[LISTED ENTRIES — start]
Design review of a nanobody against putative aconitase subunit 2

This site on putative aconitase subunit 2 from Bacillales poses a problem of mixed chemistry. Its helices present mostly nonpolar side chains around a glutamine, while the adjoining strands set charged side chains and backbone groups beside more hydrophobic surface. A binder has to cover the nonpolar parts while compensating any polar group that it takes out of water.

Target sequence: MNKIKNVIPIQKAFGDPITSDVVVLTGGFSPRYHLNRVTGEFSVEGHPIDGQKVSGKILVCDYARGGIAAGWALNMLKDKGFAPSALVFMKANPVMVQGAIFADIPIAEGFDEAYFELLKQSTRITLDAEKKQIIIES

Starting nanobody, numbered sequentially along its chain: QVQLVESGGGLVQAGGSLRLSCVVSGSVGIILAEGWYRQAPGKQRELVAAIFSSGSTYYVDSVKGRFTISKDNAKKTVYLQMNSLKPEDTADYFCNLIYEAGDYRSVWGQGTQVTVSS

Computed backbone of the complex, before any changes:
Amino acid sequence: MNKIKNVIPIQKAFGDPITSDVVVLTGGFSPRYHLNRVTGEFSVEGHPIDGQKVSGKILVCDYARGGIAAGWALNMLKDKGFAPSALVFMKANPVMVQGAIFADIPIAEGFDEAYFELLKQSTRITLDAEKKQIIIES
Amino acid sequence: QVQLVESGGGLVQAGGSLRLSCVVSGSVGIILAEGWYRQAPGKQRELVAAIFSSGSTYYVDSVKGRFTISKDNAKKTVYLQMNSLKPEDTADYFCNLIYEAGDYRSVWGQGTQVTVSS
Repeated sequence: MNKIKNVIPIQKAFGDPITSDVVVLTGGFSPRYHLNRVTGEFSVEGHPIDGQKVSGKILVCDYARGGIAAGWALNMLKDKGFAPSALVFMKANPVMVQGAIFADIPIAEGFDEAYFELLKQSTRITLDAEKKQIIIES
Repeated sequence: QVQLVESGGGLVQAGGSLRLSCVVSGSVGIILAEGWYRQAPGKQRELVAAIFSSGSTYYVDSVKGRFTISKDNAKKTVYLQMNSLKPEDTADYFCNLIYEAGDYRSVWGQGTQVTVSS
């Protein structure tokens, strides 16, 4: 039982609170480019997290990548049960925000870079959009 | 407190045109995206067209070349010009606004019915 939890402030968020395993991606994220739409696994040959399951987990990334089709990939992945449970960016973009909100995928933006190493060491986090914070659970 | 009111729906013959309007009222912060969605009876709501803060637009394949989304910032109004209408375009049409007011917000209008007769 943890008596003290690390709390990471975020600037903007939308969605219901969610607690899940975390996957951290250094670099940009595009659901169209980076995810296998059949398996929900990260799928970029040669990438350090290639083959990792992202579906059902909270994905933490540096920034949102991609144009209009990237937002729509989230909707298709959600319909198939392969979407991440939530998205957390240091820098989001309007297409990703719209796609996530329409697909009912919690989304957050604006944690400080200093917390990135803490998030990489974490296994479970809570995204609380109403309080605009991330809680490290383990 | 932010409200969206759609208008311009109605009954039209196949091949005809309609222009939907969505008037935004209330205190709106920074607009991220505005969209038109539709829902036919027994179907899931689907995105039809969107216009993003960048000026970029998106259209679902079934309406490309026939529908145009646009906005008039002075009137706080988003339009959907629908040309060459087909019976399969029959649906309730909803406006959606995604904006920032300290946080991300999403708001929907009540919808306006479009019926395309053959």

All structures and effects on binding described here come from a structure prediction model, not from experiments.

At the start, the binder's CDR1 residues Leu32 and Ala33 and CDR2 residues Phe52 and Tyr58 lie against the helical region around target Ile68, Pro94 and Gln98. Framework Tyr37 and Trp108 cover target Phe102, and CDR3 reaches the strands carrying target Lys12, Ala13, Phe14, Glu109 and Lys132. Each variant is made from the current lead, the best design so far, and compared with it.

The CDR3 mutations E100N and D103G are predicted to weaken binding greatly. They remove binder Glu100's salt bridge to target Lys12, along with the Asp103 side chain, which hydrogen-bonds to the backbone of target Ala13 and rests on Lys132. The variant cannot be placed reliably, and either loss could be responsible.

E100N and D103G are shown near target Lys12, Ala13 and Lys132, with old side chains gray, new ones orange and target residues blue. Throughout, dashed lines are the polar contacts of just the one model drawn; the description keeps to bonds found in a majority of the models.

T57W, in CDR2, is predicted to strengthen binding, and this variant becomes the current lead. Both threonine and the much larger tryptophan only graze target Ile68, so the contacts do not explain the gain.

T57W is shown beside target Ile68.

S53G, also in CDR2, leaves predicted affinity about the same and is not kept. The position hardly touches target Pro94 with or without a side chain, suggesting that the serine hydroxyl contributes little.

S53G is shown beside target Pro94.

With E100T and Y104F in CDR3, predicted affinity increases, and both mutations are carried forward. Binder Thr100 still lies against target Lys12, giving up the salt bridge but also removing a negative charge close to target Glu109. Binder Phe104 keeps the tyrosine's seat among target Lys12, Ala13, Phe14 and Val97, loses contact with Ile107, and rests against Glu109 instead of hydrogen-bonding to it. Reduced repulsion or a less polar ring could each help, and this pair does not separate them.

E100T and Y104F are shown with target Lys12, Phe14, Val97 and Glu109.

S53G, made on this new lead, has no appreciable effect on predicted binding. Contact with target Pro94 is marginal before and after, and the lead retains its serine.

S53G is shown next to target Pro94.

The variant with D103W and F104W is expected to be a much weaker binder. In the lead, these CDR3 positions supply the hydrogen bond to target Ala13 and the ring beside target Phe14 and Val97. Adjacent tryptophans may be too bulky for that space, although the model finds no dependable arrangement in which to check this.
[LISTED ENTRIES — finish]
* ABOUT THIS TASK *
Where does the string "current" occur in the data above? Copy every line that holds it.

* TASK OUTPUT *
At the start, the binder's CDR1 residues Leu32 and Ala33 and CDR2 residues Phe52 and Tyr58 lie against the helical region around target Ile68, Pro94 and Gln98. Framework Tyr37 and Trp108 cover target Phe102, and CDR3 reaches the strands carrying target Lys12, Ala13, Phe14, Glu109 and Lys132. Each variant is made from the current lead, the best design so far, and compared with it.
T57W, in CDR2, is predicted to strengthen binding, and this variant becomes the current lead. Both threonine and the much larger tryptophan only graze target Ile68, so the contacts do not explain the gain.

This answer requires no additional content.